ASSIGNED TASK
Please print nothing but the lines from the one with "D54->L beside target P15 and R19." to the last line of the records below, and omit pictures.

*** DATASET EXTRACT ***

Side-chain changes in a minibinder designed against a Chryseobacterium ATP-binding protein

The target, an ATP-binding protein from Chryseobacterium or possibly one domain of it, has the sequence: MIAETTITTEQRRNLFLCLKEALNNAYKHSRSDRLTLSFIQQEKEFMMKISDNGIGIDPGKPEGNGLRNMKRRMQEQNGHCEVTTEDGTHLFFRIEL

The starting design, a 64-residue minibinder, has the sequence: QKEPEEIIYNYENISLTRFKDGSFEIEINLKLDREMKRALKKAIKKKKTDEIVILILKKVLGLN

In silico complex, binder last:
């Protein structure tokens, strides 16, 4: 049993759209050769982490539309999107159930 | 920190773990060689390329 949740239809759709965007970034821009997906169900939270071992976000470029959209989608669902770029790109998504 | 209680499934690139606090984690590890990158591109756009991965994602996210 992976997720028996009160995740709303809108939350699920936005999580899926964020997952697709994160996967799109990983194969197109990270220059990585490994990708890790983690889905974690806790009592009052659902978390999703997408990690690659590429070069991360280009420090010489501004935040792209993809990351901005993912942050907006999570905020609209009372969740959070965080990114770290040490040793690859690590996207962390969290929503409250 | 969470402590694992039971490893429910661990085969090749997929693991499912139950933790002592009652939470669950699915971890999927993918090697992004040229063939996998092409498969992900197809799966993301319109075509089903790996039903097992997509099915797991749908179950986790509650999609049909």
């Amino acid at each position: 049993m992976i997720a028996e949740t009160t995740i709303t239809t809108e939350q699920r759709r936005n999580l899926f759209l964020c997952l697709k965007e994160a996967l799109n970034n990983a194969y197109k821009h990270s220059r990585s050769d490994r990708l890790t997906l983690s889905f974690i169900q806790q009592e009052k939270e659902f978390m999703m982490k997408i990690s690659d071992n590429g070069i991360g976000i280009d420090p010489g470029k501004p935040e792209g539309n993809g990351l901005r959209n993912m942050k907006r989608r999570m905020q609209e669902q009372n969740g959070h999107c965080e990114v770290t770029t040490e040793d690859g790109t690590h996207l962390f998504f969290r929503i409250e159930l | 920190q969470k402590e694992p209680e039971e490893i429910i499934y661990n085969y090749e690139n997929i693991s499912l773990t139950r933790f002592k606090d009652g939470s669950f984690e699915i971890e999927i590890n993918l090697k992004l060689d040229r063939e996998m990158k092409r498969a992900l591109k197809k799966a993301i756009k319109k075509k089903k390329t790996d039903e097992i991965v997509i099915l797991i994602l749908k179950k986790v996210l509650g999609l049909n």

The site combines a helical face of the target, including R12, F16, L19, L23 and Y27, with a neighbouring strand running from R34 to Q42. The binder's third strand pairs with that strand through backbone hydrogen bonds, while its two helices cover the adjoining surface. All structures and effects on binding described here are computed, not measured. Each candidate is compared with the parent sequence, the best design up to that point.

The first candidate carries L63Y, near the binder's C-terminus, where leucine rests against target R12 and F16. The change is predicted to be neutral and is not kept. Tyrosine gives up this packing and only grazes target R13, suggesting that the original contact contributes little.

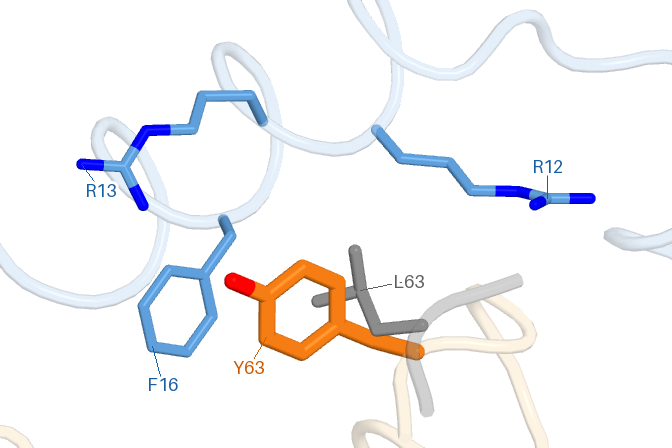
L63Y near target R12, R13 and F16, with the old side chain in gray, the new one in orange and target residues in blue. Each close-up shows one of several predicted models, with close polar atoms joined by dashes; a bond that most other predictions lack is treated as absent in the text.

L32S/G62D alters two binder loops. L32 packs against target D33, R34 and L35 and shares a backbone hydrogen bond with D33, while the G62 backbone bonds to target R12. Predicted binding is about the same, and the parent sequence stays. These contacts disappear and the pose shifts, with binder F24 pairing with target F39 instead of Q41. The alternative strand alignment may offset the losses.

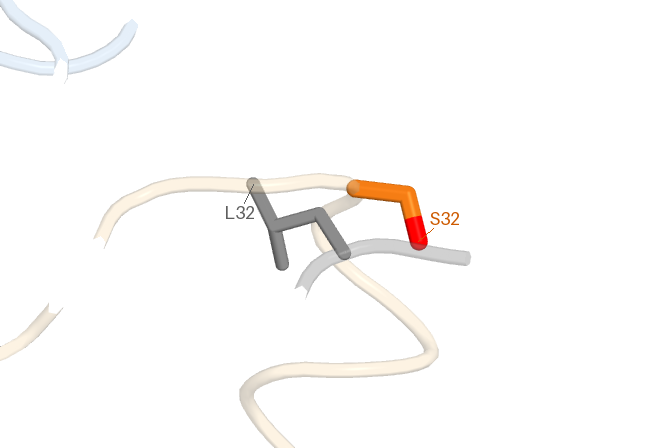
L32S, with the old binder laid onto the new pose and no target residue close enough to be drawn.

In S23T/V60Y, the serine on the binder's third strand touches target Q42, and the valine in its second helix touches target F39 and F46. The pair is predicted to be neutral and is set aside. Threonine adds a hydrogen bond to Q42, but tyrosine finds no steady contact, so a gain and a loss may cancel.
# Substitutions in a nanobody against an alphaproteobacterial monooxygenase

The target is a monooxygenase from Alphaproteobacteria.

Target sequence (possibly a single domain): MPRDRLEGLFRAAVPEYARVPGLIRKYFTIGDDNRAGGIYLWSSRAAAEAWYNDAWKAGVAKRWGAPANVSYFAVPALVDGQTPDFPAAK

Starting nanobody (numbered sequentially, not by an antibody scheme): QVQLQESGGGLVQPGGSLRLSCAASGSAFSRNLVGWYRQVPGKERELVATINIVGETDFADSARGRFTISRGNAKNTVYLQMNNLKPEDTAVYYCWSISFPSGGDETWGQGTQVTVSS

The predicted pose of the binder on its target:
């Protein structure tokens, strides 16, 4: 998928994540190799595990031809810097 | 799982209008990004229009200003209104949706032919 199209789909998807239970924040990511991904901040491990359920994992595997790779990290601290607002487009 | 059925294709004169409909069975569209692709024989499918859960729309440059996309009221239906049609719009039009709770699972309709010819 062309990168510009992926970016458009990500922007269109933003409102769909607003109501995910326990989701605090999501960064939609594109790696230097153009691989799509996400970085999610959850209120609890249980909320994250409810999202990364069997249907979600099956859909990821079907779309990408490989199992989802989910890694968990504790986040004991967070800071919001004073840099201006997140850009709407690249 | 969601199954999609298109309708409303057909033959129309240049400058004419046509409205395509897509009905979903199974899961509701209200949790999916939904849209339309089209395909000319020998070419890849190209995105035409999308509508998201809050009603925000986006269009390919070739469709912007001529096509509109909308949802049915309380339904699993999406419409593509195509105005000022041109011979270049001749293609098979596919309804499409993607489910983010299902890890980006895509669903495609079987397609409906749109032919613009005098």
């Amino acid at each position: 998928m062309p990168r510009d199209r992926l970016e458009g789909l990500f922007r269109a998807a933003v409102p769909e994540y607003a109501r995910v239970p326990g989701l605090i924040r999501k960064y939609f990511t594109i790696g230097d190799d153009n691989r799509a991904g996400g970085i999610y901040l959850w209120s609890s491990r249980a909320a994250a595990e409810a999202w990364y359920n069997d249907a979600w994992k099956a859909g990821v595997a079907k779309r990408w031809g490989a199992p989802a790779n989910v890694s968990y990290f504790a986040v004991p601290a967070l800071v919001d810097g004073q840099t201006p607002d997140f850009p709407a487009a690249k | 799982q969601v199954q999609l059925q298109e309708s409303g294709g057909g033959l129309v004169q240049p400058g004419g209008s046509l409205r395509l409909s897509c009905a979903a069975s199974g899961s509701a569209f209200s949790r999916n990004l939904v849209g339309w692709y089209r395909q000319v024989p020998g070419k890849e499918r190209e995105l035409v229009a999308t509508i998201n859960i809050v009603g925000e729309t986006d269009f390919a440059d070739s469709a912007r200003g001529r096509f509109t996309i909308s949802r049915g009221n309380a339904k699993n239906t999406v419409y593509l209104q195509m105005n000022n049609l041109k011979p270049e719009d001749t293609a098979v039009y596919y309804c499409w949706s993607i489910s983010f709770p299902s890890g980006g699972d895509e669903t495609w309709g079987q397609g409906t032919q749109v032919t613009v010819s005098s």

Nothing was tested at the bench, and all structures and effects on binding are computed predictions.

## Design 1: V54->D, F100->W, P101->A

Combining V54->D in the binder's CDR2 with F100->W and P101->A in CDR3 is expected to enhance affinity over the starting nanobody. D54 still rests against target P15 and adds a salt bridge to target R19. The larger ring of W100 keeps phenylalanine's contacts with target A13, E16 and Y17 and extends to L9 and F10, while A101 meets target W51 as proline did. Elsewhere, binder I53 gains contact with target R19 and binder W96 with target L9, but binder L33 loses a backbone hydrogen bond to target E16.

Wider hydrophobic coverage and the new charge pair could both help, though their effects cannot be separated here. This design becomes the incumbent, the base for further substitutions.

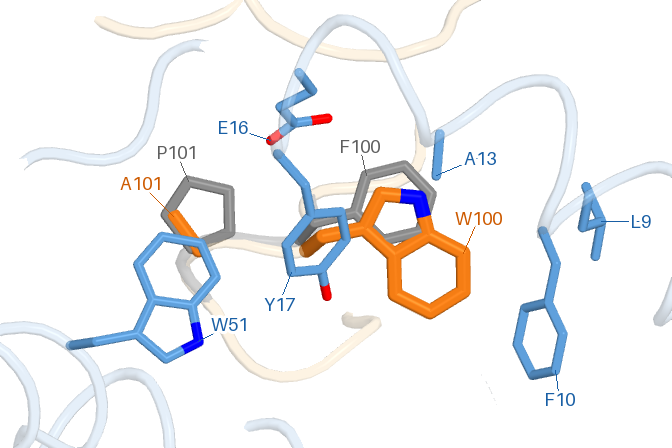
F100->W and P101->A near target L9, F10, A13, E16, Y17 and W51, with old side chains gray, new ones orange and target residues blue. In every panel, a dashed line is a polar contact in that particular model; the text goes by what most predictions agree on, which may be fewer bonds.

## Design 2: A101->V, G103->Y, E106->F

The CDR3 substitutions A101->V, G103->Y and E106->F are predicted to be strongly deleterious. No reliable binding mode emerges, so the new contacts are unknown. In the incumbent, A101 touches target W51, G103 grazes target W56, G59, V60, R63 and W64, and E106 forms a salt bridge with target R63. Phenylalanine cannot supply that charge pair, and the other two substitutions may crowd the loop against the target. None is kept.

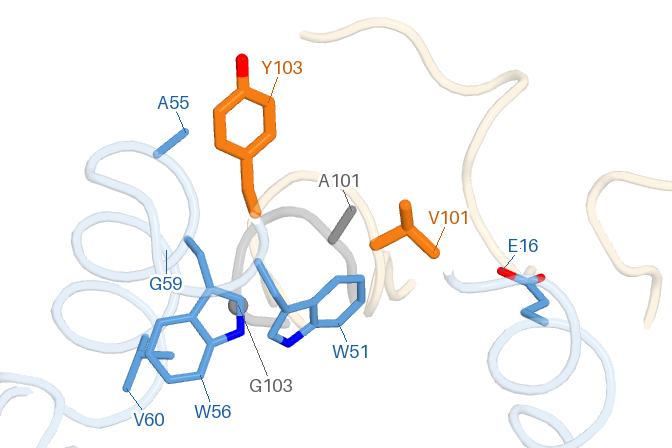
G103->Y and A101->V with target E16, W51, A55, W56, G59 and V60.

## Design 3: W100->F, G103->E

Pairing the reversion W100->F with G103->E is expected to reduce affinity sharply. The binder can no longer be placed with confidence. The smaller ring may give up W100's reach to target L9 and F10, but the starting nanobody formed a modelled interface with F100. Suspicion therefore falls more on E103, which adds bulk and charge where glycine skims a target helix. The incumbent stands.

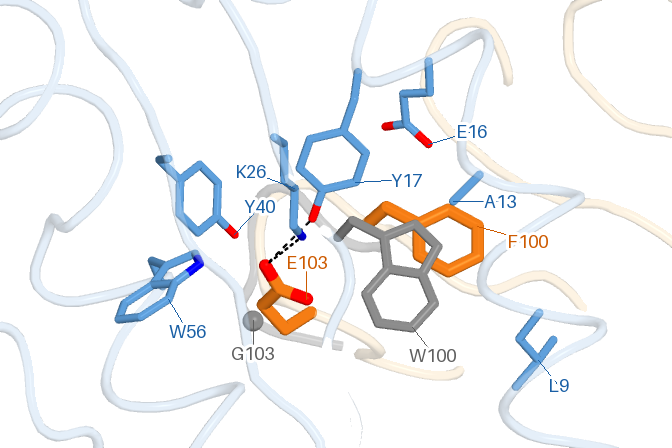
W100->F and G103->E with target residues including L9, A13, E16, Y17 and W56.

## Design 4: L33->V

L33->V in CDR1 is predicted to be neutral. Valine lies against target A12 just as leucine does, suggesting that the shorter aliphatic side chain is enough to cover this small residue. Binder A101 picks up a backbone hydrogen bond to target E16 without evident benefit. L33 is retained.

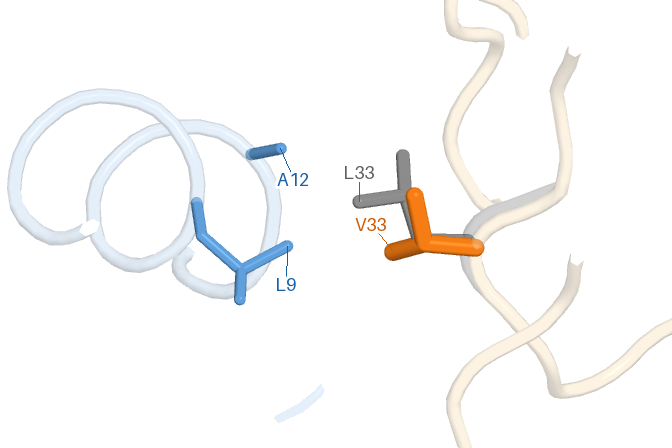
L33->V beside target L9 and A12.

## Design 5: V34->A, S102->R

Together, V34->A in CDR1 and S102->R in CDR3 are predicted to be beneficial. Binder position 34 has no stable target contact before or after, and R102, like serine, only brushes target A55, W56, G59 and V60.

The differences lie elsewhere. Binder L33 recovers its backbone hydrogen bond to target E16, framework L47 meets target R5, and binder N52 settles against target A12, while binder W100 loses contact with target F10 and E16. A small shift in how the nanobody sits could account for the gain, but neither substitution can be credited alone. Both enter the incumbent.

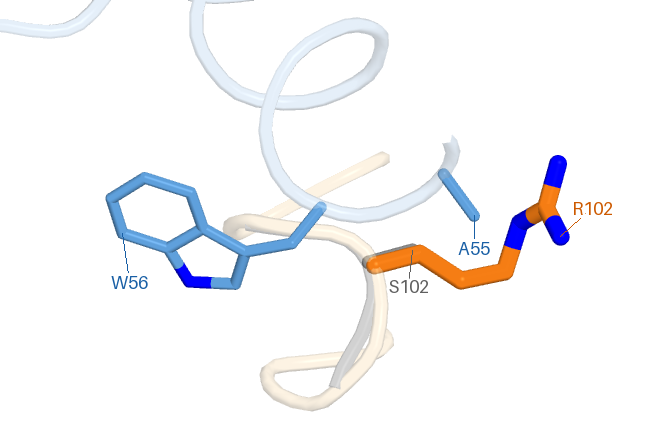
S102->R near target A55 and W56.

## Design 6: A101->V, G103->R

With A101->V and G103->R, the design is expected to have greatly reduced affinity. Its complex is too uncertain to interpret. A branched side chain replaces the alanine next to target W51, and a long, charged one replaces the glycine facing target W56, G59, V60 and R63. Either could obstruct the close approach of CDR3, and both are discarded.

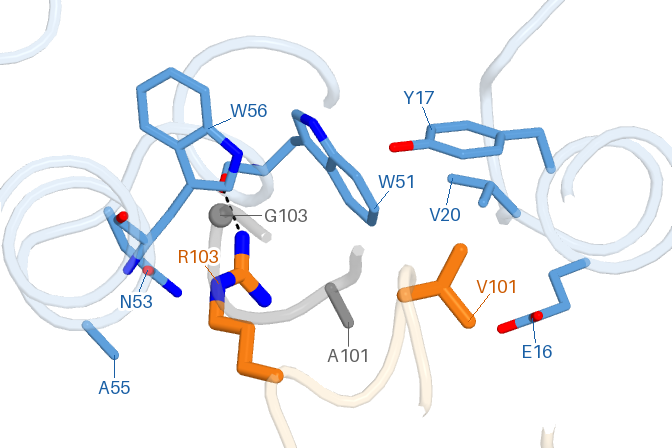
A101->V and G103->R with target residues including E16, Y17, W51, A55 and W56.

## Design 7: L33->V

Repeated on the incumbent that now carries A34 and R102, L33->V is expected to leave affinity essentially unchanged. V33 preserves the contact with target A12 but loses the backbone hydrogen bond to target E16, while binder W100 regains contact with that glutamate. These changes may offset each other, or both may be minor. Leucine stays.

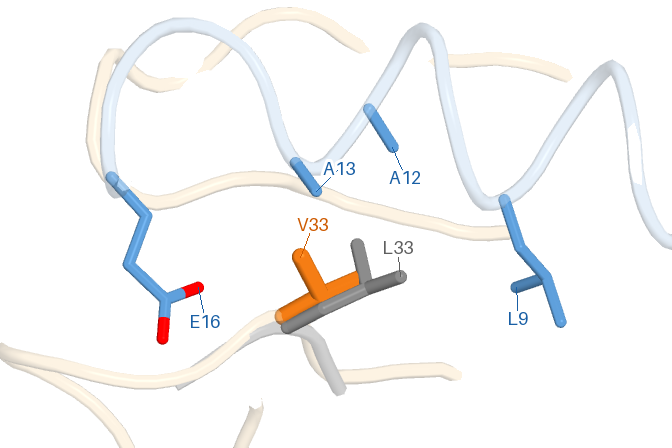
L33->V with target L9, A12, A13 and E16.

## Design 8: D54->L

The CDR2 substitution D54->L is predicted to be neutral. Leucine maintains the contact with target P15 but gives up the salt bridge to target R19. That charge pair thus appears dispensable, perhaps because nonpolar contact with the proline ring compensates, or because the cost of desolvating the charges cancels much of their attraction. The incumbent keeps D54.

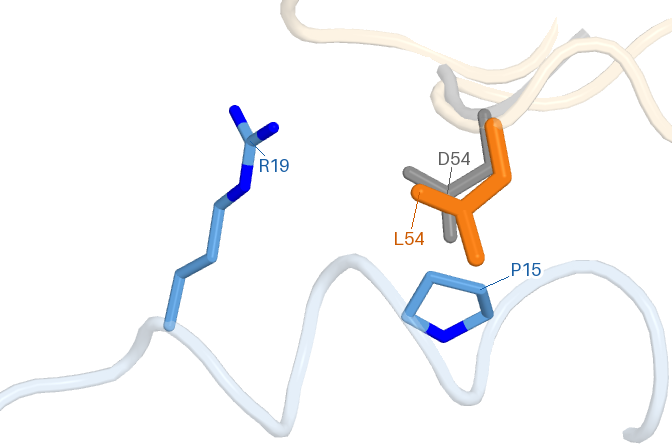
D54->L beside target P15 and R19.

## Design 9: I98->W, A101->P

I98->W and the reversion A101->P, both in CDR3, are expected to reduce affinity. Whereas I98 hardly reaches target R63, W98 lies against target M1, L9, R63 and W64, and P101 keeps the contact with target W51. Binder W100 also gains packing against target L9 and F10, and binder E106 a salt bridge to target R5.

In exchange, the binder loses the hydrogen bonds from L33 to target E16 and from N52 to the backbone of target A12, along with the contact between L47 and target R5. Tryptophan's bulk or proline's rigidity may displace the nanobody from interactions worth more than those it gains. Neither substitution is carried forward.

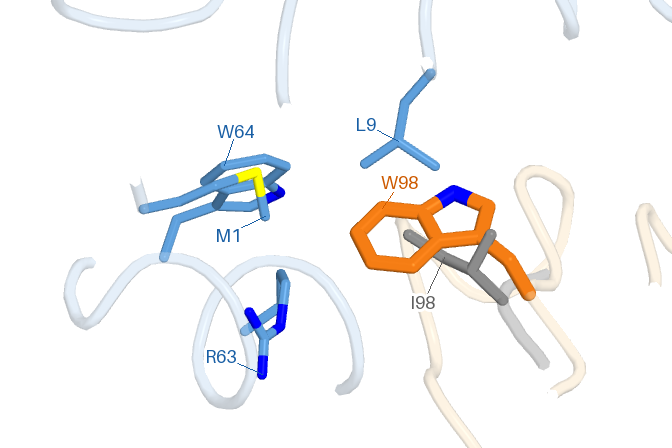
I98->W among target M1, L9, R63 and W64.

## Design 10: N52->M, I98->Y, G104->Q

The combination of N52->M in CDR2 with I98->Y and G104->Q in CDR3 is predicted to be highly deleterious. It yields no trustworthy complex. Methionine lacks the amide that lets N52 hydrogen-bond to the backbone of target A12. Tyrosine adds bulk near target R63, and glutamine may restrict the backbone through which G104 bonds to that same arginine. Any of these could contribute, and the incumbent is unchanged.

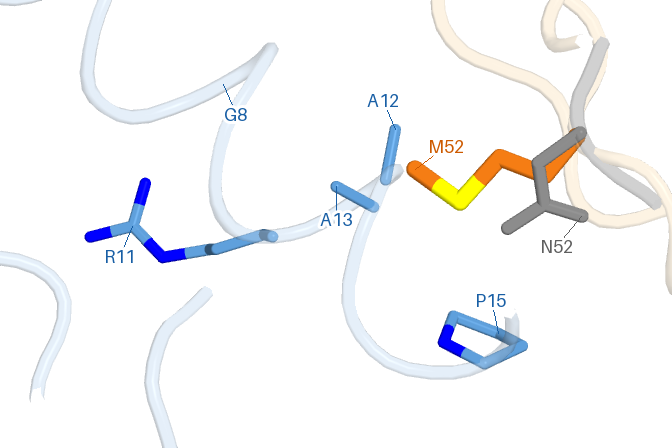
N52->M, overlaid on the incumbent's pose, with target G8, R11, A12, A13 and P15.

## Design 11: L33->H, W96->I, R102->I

*** End of DATASET EXTRACT ***

YOUR SOLUTION
D54->L beside target P15 and R19.

## Design 9: I98->W, A101->P

I98->W and the reversion A101->P, both in CDR3, are expected to reduce affinity. Whereas I98 hardly reaches target R63, W98 lies against target M1, L9, R63 and W64, and P101 keeps the contact with target W51. Binder W100 also gains packing against target L9 and F10, and binder E106 a salt bridge to target R5.

In exchange, the binder loses the hydrogen bonds from L33 to target E16 and from N52 to the backbone of target A12, along with the contact between L47 and target R5. Tryptophan's bulk or proline's rigidity may displace the nanobody from interactions worth more than those it gains. Neither substitution is carried forward.

I98->W among target M1, L9, R63 and W64.

## Design 10: N52->M, I98->Y, G104->Q

The combination of N52->M in CDR2 with I98->Y and G104->Q in CDR3 is predicted to be highly deleterious. It yields no trustworthy complex. Methionine lacks the amide that lets N52 hydrogen-bond to the backbone of target A12. Tyrosine adds bulk near target R63, and glutamine may restrict the backbone through which G104 bonds to that same arginine. Any of these could contribute, and the incumbent is unchanged.

N52->M, overlaid on the incumbent's pose, with target G8, R11, A12, A13 and P15.

## Design 11: L33->H, W96->I, R102->I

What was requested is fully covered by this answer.